Because of the good agreement between the experimental and numerical investigations, the numerical results will be displayed in Fig. 8 only. By comparing the data in Fig. 8, both thrust and torque coefficients (K_T and K_Q) in the regular wave can be found to be smaller than those in calm water. The propeller open-water efficiency in the regular waves is observed to be larger than that in calm water within the range of J = 0.45~0.6, however, generally, it can be concluded that the efficiency of the propeller working in waves is lower than that observed in calm water. From Fig. 8, we can see that both the thrust and torque coefficients in the regular waves are smaller than those in calm water. Though, the open-water efficiency in the regular waves is larger than that in calm water in some areas, it is redundant, since the decrease of thrust coefficient is smaller than that of the torque coefficient. Generally, the propeller propulsive efficiency reduces in waves.
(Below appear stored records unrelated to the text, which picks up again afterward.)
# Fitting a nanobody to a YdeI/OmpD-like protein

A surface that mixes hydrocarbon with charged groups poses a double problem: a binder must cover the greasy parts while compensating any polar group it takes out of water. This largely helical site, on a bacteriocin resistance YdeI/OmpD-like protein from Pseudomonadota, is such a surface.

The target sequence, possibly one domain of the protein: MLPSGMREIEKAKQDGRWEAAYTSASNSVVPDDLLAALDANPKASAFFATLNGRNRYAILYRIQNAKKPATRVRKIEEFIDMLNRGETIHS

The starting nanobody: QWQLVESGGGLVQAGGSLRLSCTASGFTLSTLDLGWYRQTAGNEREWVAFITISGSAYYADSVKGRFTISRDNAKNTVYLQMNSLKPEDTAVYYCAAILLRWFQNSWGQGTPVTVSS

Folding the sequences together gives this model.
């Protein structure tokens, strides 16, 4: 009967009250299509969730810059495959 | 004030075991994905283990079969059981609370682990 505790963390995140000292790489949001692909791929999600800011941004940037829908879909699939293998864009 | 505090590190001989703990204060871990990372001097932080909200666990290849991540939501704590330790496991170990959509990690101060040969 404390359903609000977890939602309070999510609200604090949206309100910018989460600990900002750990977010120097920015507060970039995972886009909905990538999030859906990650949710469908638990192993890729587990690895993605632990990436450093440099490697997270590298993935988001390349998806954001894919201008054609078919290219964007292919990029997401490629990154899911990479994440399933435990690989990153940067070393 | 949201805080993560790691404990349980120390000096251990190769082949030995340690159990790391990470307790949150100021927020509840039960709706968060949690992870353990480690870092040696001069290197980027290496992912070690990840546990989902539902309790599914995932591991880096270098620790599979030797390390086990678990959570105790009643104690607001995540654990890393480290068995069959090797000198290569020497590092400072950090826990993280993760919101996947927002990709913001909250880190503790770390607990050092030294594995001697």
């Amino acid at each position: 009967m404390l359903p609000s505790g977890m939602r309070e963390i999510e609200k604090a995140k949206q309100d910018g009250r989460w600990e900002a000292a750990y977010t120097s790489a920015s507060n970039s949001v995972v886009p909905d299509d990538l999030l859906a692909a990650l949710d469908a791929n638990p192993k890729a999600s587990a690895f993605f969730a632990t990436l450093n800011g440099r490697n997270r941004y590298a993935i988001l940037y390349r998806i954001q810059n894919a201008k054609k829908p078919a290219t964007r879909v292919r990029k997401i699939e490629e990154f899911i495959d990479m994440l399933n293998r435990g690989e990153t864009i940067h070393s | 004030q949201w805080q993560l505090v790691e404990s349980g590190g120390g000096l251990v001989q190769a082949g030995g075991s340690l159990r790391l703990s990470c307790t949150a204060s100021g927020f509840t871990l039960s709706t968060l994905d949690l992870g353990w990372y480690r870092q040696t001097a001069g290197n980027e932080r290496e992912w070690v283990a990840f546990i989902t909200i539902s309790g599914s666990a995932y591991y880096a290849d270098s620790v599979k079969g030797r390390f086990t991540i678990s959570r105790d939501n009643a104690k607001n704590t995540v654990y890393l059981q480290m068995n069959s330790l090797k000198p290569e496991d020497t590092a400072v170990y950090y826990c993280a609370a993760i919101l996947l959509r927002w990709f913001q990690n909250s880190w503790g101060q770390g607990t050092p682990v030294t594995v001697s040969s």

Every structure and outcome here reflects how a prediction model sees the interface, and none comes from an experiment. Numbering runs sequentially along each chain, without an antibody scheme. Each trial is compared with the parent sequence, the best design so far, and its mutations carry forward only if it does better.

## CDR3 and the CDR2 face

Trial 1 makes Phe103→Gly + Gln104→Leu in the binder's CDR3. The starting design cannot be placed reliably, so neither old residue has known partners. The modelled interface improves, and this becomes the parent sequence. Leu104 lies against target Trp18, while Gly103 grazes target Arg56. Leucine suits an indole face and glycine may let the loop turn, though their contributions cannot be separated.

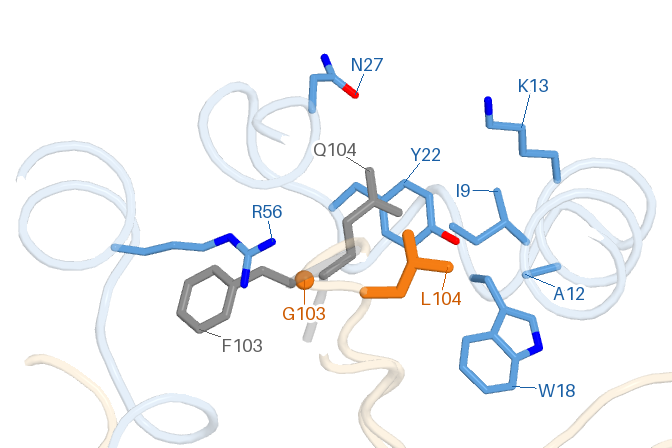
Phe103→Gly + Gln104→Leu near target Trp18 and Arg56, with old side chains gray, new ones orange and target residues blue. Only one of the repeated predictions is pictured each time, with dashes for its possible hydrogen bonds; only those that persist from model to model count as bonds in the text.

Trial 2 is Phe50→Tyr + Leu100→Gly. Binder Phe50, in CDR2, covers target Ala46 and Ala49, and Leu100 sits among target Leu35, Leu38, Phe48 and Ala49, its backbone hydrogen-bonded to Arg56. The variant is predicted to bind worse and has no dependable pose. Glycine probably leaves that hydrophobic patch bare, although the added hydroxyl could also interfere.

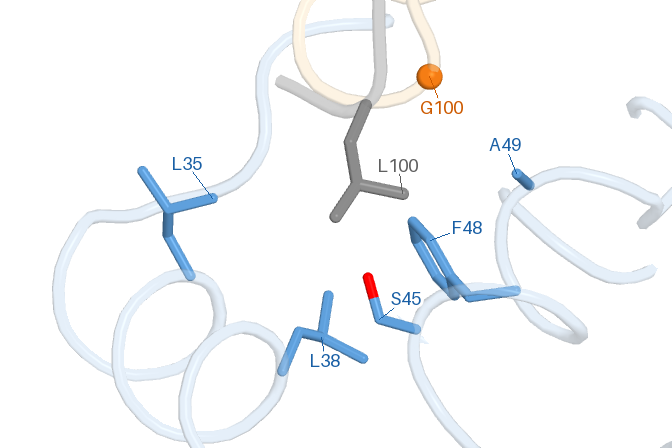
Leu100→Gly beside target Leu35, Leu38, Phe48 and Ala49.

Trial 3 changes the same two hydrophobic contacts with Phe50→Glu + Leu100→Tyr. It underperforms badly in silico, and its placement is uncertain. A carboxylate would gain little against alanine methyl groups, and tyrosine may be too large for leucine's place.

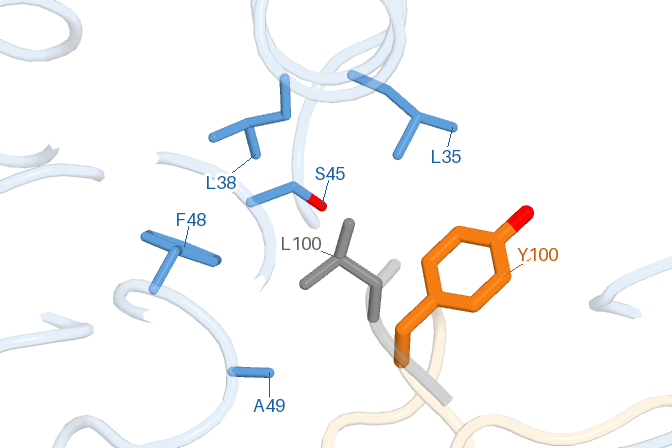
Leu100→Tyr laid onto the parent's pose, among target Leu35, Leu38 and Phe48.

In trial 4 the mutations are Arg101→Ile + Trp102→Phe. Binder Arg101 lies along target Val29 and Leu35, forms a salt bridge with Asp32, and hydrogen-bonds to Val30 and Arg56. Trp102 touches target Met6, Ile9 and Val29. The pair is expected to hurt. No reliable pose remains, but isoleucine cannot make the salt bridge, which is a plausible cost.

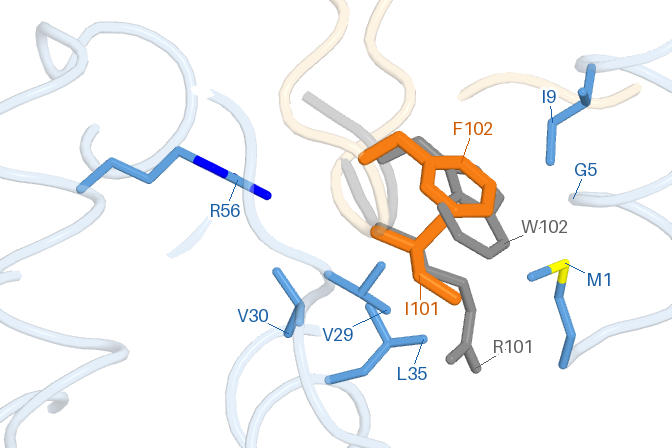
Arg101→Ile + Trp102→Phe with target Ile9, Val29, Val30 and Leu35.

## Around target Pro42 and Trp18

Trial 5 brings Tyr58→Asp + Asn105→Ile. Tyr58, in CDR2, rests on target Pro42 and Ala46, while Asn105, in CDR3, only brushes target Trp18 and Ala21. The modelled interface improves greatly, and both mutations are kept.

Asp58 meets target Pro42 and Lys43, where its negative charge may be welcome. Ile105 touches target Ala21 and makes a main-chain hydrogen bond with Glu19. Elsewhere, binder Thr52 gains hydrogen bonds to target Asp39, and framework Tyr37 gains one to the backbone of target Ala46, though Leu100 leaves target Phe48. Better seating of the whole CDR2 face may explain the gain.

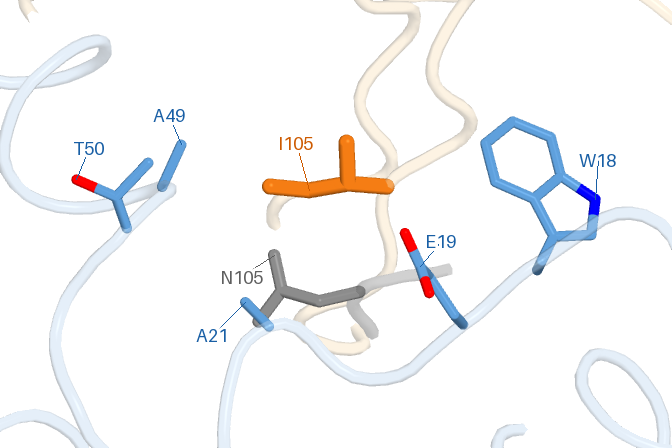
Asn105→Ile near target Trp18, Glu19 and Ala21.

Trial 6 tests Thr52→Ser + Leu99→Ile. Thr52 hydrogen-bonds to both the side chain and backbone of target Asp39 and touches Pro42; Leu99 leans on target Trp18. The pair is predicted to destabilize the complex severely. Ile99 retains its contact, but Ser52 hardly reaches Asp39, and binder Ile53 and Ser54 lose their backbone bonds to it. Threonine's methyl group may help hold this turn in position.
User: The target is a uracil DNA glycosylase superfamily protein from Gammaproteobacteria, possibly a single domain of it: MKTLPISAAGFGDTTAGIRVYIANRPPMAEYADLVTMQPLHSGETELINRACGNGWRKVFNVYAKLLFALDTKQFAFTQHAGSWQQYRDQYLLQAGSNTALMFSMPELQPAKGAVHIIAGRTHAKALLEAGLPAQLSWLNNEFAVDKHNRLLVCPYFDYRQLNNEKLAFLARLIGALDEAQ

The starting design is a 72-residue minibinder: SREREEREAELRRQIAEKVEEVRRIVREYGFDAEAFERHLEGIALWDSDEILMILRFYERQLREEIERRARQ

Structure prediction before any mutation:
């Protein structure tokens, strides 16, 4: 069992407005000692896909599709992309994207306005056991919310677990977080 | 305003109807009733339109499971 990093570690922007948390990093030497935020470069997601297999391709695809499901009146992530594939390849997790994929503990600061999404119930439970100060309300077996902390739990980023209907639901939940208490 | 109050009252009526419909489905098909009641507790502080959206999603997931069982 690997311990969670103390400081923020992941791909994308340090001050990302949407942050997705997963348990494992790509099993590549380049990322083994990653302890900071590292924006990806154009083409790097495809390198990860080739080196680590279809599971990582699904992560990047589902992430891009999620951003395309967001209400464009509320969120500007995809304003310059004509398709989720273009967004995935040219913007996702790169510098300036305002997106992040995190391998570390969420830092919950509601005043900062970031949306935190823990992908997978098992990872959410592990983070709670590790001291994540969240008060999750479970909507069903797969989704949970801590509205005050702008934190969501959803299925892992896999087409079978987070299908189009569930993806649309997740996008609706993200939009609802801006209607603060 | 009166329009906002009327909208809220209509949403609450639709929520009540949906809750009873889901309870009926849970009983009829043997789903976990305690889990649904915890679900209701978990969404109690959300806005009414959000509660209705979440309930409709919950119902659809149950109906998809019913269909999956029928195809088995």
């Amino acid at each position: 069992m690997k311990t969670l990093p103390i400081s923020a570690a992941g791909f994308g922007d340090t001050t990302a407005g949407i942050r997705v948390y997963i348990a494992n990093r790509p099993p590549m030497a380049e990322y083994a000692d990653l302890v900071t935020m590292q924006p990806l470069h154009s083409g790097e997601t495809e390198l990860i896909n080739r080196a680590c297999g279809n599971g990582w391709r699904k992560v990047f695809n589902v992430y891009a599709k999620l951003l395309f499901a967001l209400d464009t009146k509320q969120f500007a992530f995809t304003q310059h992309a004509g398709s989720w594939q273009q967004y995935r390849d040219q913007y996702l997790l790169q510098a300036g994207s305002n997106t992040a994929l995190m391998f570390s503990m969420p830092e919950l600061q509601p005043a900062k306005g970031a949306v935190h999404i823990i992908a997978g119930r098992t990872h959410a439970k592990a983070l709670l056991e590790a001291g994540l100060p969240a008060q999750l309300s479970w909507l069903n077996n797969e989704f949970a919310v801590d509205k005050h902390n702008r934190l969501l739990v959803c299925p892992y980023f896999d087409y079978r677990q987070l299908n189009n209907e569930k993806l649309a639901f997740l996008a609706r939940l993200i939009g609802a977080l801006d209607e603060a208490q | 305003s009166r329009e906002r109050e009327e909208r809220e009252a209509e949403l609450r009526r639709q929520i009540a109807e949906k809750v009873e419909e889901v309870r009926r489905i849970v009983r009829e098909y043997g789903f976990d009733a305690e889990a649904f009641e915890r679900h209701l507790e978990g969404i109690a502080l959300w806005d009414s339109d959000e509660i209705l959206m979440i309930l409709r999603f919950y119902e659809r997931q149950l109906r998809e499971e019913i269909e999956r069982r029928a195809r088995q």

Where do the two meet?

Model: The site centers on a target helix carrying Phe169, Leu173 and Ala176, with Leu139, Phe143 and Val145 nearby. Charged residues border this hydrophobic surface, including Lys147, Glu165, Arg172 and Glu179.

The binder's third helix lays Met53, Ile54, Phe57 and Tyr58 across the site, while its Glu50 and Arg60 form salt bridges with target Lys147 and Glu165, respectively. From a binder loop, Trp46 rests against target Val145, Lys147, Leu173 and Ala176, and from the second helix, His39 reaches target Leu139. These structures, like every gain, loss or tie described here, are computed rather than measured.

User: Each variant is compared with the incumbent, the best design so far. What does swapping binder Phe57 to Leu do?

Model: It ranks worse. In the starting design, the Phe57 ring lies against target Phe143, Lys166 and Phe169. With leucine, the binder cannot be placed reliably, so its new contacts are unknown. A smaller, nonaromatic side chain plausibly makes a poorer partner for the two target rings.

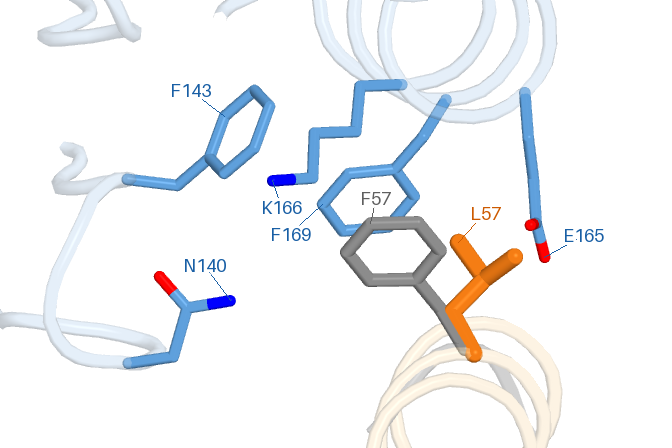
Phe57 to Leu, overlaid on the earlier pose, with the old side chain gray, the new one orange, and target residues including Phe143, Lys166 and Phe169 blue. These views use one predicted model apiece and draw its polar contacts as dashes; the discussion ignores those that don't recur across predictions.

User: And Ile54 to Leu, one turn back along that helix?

Fig. 9 shows the ventilation phenomenon during a wave period (t = 0, 0.017, 0.033, 0.05 s). From Fig. 9(a), the propeller functions well under the wave crest, and then the ventilation phenomenon begins to appear as shown in Fig. 9(b). The propeller performance is affected, and the thrust and torque are decreased to the level shown in Fig. 9(c). The air ingested by the propeller flows to the rear with the current as in Fig. 9(d), beyond that a new period begins. This phenomenon is coincident with the experimental phenomenon shown in Fig. 10. The ventilation phenomenon may lead to the flow separation on the propeller blade back which would form a low-pressure area. Then, the propeller propulsive efficiency reduces in waves with the decrease of thrust and torque.

5 Conclusions

Based on the experimental and numerical analyses of the propeller's hydrodynamic performance in calm water and waves, we can conclude that:

By comparing the propeller hydrodynamic performance in waves with that in calm water, it is not accurate to simply state that the propeller propulsive efficiency reduces in waves.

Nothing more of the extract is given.